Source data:
□ □ □

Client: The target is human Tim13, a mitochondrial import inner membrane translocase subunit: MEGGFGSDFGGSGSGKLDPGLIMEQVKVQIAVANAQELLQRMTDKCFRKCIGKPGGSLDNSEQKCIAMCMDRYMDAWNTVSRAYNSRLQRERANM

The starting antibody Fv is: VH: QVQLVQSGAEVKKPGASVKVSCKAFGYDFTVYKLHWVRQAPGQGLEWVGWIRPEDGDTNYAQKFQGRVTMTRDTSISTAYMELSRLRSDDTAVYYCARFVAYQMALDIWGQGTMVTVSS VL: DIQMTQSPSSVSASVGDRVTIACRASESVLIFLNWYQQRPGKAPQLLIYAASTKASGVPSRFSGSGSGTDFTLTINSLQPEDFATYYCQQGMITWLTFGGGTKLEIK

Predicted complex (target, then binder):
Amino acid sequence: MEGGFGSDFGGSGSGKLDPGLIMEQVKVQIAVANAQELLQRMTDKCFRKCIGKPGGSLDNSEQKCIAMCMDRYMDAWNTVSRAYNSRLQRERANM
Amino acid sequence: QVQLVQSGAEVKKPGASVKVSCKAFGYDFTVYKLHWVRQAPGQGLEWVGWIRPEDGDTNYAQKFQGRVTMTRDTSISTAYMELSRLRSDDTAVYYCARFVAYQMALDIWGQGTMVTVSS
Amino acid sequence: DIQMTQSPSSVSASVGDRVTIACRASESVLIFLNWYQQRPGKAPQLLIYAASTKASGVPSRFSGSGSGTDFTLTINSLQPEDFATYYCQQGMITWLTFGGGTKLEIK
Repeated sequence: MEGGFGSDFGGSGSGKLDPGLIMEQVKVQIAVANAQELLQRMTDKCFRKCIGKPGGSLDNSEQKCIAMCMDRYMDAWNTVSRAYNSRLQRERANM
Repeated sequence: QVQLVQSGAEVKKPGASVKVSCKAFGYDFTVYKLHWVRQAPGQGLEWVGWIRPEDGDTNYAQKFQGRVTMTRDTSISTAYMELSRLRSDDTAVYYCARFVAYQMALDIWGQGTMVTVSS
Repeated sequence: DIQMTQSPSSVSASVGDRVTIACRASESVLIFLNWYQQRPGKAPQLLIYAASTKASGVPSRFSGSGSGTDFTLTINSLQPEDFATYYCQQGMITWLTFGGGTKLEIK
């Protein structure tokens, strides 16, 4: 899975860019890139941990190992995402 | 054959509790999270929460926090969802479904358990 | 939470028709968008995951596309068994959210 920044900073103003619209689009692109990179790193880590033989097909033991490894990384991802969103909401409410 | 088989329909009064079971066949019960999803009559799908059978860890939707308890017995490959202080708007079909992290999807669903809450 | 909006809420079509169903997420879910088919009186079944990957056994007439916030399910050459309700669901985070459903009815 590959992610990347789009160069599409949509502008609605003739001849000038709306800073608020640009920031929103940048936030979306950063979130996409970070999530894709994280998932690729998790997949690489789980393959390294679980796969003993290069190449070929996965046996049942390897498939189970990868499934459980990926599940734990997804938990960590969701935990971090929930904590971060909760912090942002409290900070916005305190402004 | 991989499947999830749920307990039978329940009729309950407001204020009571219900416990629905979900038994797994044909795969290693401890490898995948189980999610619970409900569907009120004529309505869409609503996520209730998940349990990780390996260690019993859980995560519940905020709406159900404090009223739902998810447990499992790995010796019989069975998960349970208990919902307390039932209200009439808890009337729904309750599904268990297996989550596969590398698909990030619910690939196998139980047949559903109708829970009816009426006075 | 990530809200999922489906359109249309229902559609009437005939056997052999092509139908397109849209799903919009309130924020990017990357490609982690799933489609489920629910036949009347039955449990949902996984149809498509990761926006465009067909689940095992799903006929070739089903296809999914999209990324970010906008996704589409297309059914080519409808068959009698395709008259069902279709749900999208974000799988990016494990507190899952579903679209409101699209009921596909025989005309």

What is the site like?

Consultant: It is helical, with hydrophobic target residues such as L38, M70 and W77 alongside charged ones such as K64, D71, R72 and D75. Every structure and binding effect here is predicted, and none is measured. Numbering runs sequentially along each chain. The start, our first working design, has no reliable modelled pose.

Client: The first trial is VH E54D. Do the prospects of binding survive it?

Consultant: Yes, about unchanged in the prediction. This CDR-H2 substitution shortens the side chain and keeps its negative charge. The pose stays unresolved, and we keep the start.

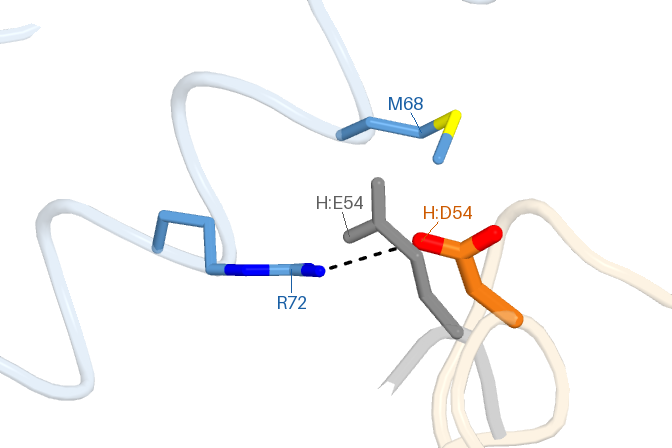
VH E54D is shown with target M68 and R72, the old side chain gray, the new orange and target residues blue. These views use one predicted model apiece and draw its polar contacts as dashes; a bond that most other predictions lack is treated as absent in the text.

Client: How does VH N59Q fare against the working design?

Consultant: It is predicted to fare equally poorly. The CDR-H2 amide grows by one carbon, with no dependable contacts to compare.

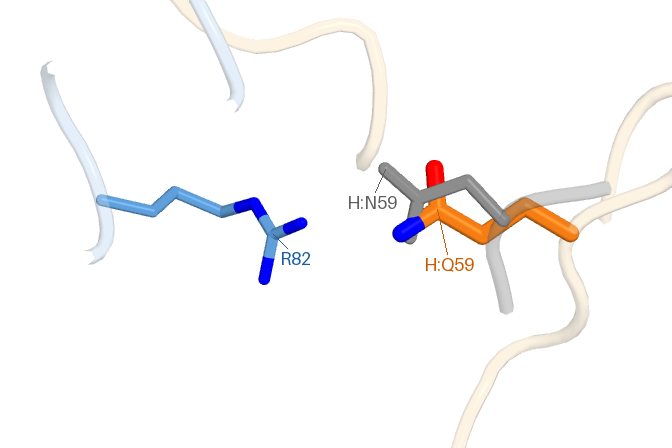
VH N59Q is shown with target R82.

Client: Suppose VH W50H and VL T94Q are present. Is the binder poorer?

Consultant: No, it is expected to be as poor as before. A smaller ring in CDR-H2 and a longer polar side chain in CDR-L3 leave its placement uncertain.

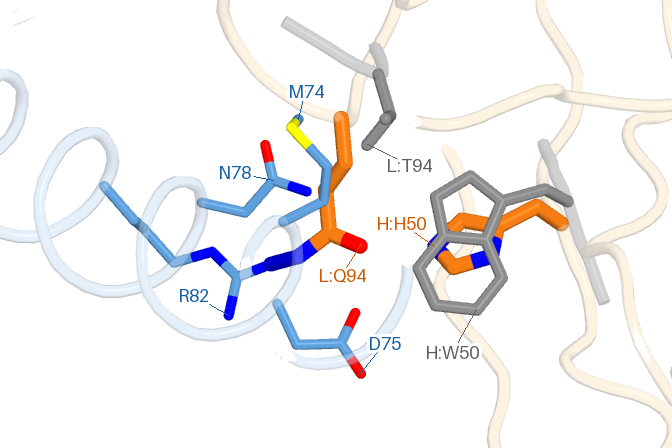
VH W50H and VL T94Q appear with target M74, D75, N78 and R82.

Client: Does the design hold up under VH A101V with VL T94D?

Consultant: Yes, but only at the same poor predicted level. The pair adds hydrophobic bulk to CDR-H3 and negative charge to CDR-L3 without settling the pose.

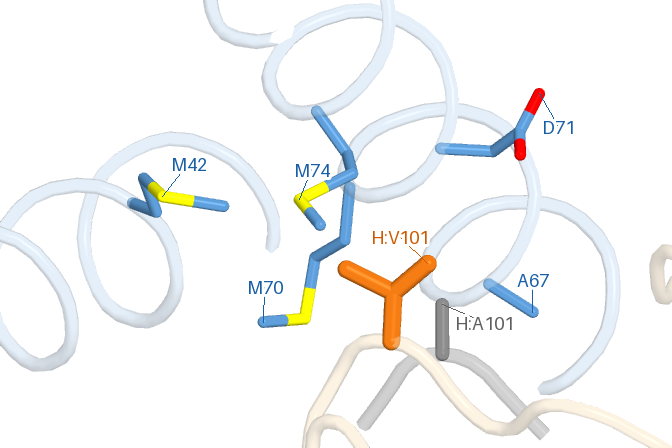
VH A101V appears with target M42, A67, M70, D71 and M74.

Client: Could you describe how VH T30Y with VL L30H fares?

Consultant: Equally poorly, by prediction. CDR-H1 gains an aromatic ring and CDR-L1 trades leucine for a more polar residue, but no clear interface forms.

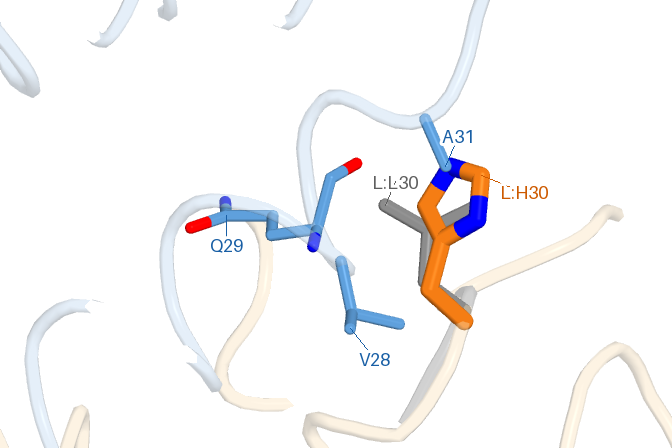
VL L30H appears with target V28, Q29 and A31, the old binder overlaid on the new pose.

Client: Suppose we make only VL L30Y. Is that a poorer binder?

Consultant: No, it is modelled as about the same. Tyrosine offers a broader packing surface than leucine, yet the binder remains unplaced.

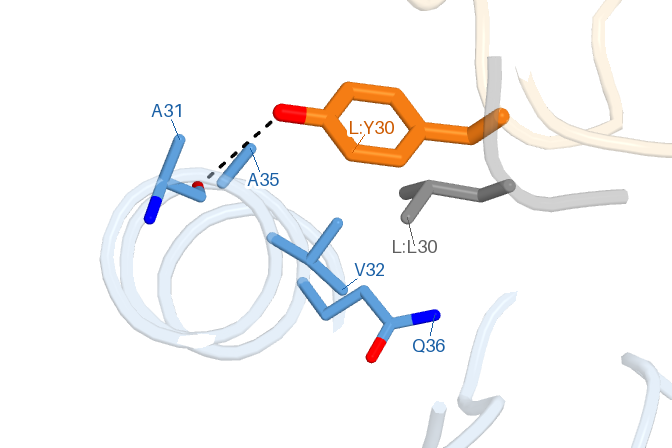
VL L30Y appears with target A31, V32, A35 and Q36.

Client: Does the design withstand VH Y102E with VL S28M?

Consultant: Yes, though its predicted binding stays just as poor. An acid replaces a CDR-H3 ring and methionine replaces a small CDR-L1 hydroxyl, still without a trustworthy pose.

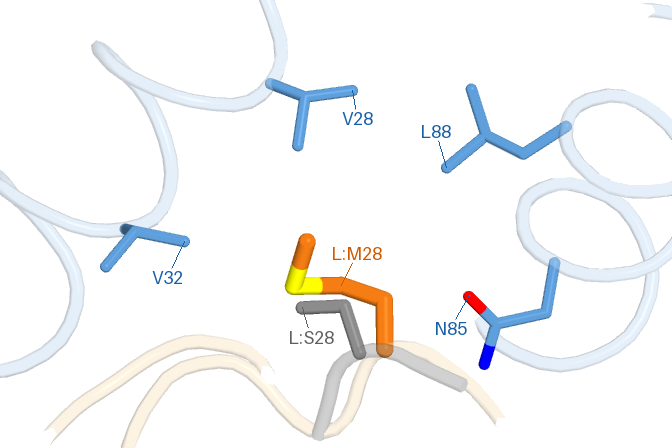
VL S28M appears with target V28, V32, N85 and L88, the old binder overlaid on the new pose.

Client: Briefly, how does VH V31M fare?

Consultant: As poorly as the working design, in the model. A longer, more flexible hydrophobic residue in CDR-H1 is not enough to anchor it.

□ □ □

Can you repeat every record above exactly, apart from the pictures?

Client: The target is human Tim13, a mitochondrial import inner membrane translocase subunit: MEGGFGSDFGGSGSGKLDPGLIMEQVKVQIAVANAQELLQRMTDKCFRKCIGKPGGSLDNSEQKCIAMCMDRYMDAWNTVSRAYNSRLQRERANM

The starting antibody Fv is: VH: QVQLVQSGAEVKKPGASVKVSCKAFGYDFTVYKLHWVRQAPGQGLEWVGWIRPEDGDTNYAQKFQGRVTMTRDTSISTAYMELSRLRSDDTAVYYCARFVAYQMALDIWGQGTMVTVSS VL: DIQMTQSPSSVSASVGDRVTIACRASESVLIFLNWYQQRPGKAPQLLIYAASTKASGVPSRFSGSGSGTDFTLTINSLQPEDFATYYCQQGMITWLTFGGGTKLEIK

Predicted complex (target, then binder):
Amino acid sequence: MEGGFGSDFGGSGSGKLDPGLIMEQVKVQIAVANAQELLQRMTDKCFRKCIGKPGGSLDNSEQKCIAMCMDRYMDAWNTVSRAYNSRLQRERANM
Amino acid sequence: QVQLVQSGAEVKKPGASVKVSCKAFGYDFTVYKLHWVRQAPGQGLEWVGWIRPEDGDTNYAQKFQGRVTMTRDTSISTAYMELSRLRSDDTAVYYCARFVAYQMALDIWGQGTMVTVSS
Amino acid sequence: DIQMTQSPSSVSASVGDRVTIACRASESVLIFLNWYQQRPGKAPQLLIYAASTKASGVPSRFSGSGSGTDFTLTINSLQPEDFATYYCQQGMITWLTFGGGTKLEIK
Repeated sequence: MEGGFGSDFGGSGSGKLDPGLIMEQVKVQIAVANAQELLQRMTDKCFRKCIGKPGGSLDNSEQKCIAMCMDRYMDAWNTVSRAYNSRLQRERANM
Repeated sequence: QVQLVQSGAEVKKPGASVKVSCKAFGYDFTVYKLHWVRQAPGQGLEWVGWIRPEDGDTNYAQKFQGRVTMTRDTSISTAYMELSRLRSDDTAVYYCARFVAYQMALDIWGQGTMVTVSS
Repeated sequence: DIQMTQSPSSVSASVGDRVTIACRASESVLIFLNWYQQRPGKAPQLLIYAASTKASGVPSRFSGSGSGTDFTLTINSLQPEDFATYYCQQGMITWLTFGGGTKLEIK
């Protein structure tokens, strides 16, 4: 899975860019890139941990190992995402 | 054959509790999270929460926090969802479904358990 | 939470028709968008995951596309068994959210 920044900073103003619209689009692109990179790193880590033989097909033991490894990384991802969103909401409410 | 088989329909009064079971066949019960999803009559799908059978860890939707308890017995490959202080708007079909992290999807669903809450 | 909006809420079509169903997420879910088919009186079944990957056994007439916030399910050459309700669901985070459903009815 590959992610990347789009160069599409949509502008609605003739001849000038709306800073608020640009920031929103940048936030979306950063979130996409970070999530894709994280998932690729998790997949690489789980393959390294679980796969003993290069190449070929996965046996049942390897498939189970990868499934459980990926599940734990997804938990960590969701935990971090929930904590971060909760912090942002409290900070916005305190402004 | 991989499947999830749920307990039978329940009729309950407001204020009571219900416990629905979900038994797994044909795969290693401890490898995948189980999610619970409900569907009120004529309505869409609503996520209730998940349990990780390996260690019993859980995560519940905020709406159900404090009223739902998810447990499992790995010796019989069975998960349970208990919902307390039932209200009439808890009337729904309750599904268990297996989550596969590398698909990030619910690939196998139980047949559903109708829970009816009426006075 | 990530809200999922489906359109249309229902559609009437005939056997052999092509139908397109849209799903919009309130924020990017990357490609982690799933489609489920629910036949009347039955449990949902996984149809498509990761926006465009067909689940095992799903006929070739089903296809999914999209990324970010906008996704589409297309059914080519409808068959009698395709008259069902279709749900999208974000799988990016494990507190899952579903679209409101699209009921596909025989005309």

What is the site like?

Consultant: It is helical, with hydrophobic target residues such as L38, M70 and W77 alongside charged ones such as K64, D71, R72 and D75. Every structure and binding effect here is predicted, and none is measured. Numbering runs sequentially along each chain. The start, our first working design, has no reliable modelled pose.

Client: The first trial is VH E54D. Do the prospects of binding survive it?

Consultant: Yes, about unchanged in the prediction. This CDR-H2 substitution shortens the side chain and keeps its negative charge. The pose stays unresolved, and we keep the start.

VH E54D is shown with target M68 and R72, the old side chain gray, the new orange and target residues blue. These views use one predicted model apiece and draw its polar contacts as dashes; a bond that most other predictions lack is treated as absent in the text.

Client: How does VH N59Q fare against the working design?

Consultant: It is predicted to fare equally poorly. The CDR-H2 amide grows by one carbon, with no dependable contacts to compare.

VH N59Q is shown with target R82.

Client: Suppose VH W50H and VL T94Q are present. Is the binder poorer?

Consultant: No, it is expected to be as poor as before. A smaller ring in CDR-H2 and a longer polar side chain in CDR-L3 leave its placement uncertain.

VH W50H and VL T94Q appear with target M74, D75, N78 and R82.

Client: Does the design hold up under VH A101V with VL T94D?

Consultant: Yes, but only at the same poor predicted level. The pair adds hydrophobic bulk to CDR-H3 and negative charge to CDR-L3 without settling the pose.

VH A101V appears with target M42, A67, M70, D71 and M74.

Client: Could you describe how VH T30Y with VL L30H fares?

Consultant: Equally poorly, by prediction. CDR-H1 gains an aromatic ring and CDR-L1 trades leucine for a more polar residue, but no clear interface forms.

VL L30H appears with target V28, Q29 and A31, the old binder overlaid on the new pose.

Client: Suppose we make only VL L30Y. Is that a poorer binder?

Consultant: No, it is modelled as about the same. Tyrosine offers a broader packing surface than leucine, yet the binder remains unplaced.

VL L30Y appears with target A31, V32, A35 and Q36.

Client: Does the design withstand VH Y102E with VL S28M?

Consultant: Yes, though its predicted binding stays just as poor. An acid replaces a CDR-H3 ring and methionine replaces a small CDR-L1 hydroxyl, still without a trustworthy pose.

VL S28M appears with target V28, V32, N85 and L88, the old binder overlaid on the new pose.

Client: Briefly, how does VH V31M fare?

Consultant: As poorly as the working design, in the model. A longer, more flexible hydrophobic residue in CDR-H1 is not enough to anchor it.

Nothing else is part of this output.